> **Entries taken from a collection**
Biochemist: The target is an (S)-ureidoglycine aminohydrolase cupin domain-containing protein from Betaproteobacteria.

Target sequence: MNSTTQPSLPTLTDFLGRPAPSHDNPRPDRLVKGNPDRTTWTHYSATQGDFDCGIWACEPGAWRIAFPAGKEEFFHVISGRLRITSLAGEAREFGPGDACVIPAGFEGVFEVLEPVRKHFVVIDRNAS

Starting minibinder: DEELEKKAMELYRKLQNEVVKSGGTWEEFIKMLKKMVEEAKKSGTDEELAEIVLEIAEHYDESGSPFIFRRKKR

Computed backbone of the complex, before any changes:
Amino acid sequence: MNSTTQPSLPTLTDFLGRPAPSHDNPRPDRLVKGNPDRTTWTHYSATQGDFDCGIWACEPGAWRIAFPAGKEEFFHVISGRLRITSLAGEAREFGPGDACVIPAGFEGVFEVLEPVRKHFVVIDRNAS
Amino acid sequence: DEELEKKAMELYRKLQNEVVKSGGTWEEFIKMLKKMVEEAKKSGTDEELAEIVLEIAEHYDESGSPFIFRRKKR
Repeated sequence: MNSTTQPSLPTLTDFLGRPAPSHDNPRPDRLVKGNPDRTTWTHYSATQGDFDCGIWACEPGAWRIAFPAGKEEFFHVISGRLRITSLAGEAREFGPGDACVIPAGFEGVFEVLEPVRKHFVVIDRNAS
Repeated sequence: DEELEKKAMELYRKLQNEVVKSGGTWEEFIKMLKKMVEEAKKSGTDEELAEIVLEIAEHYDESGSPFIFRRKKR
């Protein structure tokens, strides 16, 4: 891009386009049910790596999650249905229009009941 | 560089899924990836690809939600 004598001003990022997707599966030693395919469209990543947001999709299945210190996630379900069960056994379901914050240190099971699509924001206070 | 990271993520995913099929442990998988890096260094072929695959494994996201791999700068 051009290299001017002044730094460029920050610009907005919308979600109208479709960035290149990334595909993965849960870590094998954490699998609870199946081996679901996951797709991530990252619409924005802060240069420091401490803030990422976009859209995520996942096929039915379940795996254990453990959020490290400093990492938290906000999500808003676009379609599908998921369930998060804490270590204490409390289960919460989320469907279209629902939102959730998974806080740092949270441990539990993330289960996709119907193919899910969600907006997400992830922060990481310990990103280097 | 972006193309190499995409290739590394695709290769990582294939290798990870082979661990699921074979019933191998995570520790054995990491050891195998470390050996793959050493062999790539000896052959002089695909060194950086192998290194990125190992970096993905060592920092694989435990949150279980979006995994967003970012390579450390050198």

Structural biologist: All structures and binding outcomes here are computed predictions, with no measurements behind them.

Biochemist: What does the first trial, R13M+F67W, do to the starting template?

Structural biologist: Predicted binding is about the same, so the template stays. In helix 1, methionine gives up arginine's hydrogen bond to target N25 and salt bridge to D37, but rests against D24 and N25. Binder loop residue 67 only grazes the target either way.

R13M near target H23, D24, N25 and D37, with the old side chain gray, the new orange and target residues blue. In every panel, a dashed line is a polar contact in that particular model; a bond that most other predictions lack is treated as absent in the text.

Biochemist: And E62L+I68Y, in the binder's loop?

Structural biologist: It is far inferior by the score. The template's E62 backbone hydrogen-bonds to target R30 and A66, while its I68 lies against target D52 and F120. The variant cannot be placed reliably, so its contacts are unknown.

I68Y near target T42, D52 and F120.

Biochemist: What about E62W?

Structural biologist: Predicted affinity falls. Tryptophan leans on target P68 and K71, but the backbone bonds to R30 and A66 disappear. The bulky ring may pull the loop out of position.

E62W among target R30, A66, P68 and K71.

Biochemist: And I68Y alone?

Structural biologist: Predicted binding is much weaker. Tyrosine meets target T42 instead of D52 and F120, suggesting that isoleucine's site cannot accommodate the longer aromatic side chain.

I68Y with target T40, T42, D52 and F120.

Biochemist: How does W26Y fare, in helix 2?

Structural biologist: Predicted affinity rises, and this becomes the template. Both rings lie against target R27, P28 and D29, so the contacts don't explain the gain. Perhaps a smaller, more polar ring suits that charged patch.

---

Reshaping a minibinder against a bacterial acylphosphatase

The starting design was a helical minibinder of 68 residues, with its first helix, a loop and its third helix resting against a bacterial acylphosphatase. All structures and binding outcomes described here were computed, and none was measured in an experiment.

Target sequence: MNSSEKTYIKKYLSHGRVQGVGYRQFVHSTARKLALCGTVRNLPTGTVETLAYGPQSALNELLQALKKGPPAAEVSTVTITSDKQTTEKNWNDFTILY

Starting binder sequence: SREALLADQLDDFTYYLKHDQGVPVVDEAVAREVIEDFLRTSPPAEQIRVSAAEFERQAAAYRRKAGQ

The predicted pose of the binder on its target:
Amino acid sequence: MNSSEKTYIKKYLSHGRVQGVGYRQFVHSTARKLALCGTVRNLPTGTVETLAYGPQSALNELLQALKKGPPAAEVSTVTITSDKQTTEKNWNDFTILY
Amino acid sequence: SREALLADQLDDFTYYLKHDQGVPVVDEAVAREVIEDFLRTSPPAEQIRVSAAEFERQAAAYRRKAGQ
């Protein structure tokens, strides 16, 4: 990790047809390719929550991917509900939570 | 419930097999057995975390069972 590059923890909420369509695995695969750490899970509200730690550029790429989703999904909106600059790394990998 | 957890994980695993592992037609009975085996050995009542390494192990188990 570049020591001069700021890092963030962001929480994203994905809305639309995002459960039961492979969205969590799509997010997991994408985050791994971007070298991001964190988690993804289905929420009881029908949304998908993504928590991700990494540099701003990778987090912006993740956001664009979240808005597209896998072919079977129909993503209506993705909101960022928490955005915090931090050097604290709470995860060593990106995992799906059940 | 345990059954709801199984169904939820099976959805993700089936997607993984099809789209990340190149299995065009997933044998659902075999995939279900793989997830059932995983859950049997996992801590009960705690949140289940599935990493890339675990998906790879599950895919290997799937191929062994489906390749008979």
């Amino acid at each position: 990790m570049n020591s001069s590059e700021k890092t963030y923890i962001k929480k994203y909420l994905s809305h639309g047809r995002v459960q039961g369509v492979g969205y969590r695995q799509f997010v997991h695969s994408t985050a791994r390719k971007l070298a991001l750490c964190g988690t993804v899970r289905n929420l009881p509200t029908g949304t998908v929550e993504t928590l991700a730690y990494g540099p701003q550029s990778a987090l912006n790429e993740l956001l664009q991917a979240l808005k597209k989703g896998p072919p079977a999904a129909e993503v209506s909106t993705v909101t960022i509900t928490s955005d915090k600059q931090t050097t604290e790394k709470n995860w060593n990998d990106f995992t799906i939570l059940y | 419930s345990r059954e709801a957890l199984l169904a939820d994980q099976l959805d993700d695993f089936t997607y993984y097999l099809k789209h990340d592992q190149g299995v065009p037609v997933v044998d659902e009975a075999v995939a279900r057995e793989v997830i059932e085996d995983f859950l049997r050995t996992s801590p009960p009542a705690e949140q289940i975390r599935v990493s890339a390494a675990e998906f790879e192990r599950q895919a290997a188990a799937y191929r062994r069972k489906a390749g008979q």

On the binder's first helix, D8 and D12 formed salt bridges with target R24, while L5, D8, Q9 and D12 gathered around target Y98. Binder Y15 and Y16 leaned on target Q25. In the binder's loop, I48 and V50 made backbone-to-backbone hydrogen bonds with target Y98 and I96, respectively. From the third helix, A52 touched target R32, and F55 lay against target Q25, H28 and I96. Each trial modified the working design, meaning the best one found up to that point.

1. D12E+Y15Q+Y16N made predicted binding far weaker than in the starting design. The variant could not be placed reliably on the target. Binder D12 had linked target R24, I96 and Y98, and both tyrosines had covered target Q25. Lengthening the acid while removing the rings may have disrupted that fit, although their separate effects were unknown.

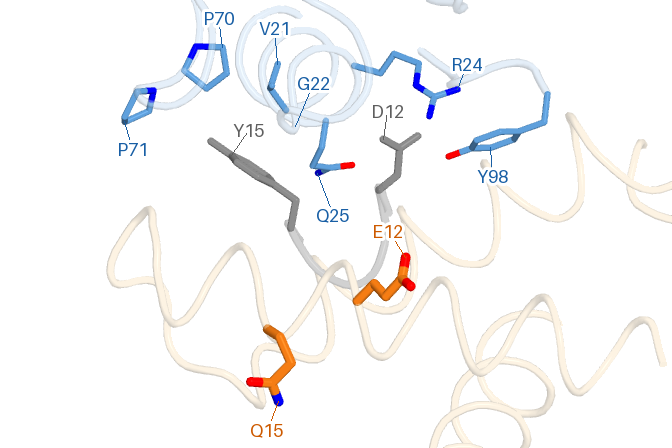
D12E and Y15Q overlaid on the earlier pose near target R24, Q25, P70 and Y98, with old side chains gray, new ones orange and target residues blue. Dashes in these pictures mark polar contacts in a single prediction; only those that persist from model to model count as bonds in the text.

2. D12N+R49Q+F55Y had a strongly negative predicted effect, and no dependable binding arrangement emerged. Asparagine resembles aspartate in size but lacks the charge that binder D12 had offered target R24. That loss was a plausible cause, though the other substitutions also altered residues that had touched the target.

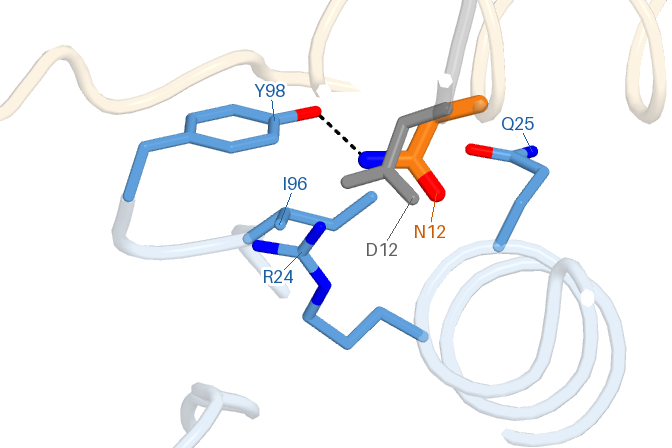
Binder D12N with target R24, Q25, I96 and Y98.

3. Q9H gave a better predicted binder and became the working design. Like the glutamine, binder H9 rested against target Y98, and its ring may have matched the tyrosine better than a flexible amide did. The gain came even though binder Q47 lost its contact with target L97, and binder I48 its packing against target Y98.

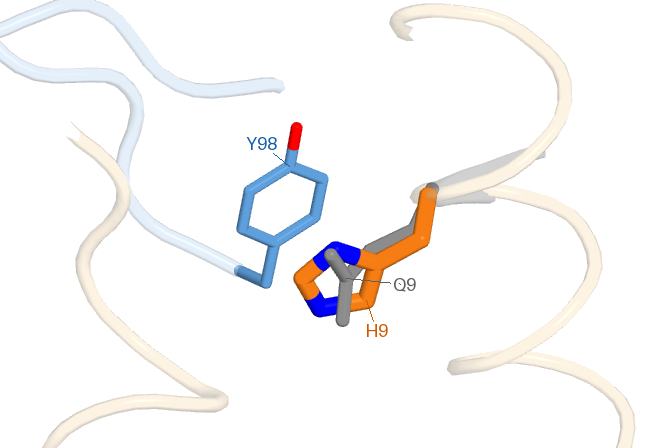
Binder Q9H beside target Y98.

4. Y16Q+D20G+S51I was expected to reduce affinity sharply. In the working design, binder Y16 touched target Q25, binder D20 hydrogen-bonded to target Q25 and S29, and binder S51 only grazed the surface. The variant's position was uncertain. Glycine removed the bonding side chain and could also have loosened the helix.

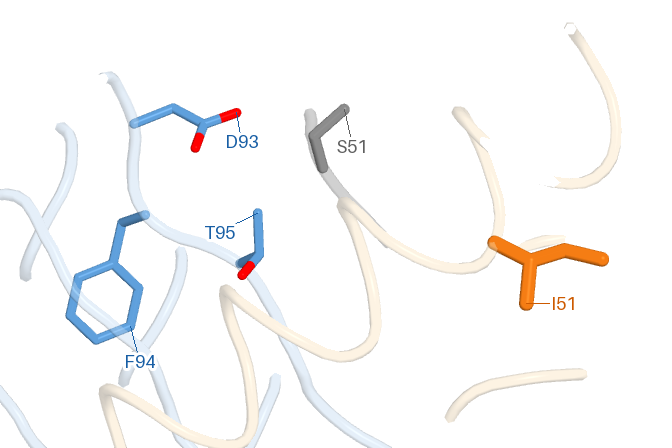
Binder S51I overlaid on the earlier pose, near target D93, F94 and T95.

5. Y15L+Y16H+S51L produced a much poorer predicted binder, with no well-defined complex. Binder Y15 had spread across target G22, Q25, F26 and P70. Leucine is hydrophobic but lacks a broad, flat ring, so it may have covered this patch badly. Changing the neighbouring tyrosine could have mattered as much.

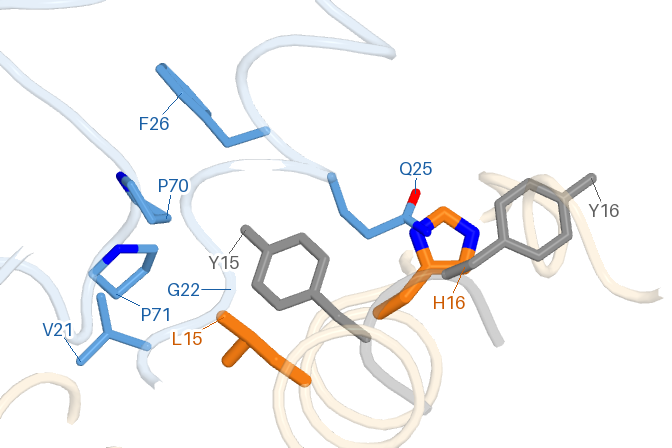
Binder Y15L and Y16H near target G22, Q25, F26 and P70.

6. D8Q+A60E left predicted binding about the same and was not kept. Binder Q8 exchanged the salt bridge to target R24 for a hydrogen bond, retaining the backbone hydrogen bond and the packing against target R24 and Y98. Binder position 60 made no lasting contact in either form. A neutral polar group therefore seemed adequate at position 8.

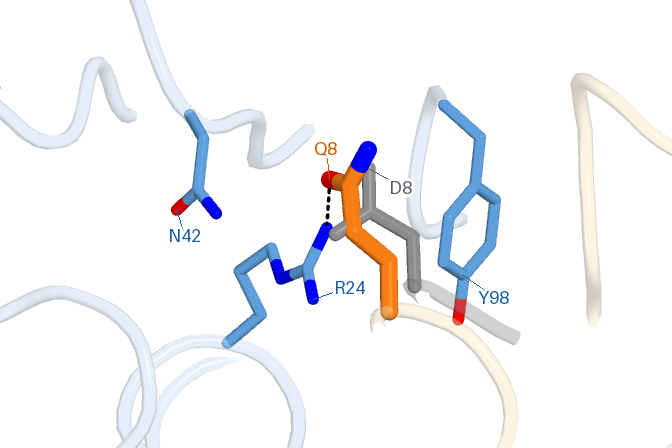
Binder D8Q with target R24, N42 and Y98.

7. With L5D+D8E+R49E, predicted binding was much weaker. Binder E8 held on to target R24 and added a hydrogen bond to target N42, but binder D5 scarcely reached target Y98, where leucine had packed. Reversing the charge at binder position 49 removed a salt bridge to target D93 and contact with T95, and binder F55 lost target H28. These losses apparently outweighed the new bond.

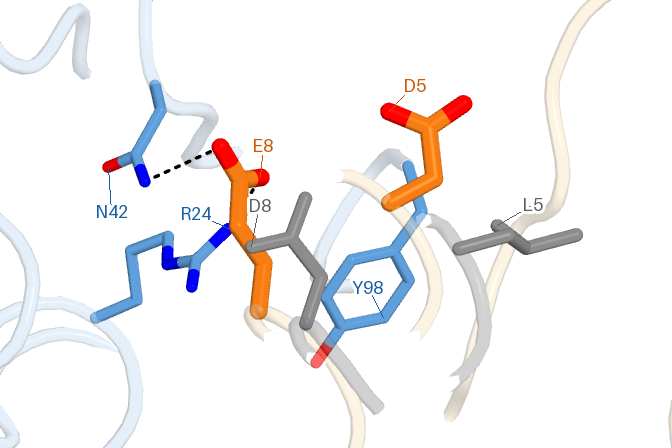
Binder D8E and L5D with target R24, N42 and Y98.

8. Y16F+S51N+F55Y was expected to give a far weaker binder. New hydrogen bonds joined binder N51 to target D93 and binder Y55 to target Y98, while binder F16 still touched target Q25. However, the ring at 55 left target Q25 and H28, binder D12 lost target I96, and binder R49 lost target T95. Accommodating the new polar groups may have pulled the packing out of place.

> **Instructions for the task**
Please copy every line in the entries where "third" appears.

> **Task solution**
The starting design was a helical minibinder of 68 residues, with its first helix, a loop and its third helix resting against a bacterial acylphosphatase. All structures and binding outcomes described here were computed, and none was measured in an experiment.
On the binder's first helix, D8 and D12 formed salt bridges with target R24, while L5, D8, Q9 and D12 gathered around target Y98. Binder Y15 and Y16 leaned on target Q25. In the binder's loop, I48 and V50 made backbone-to-backbone hydrogen bonds with target Y98 and I96, respectively. From the third helix, A52 touched target R32, and F55 lay against target Q25, H28 and I96. Each trial modified the working design, meaning the best one found up to that point.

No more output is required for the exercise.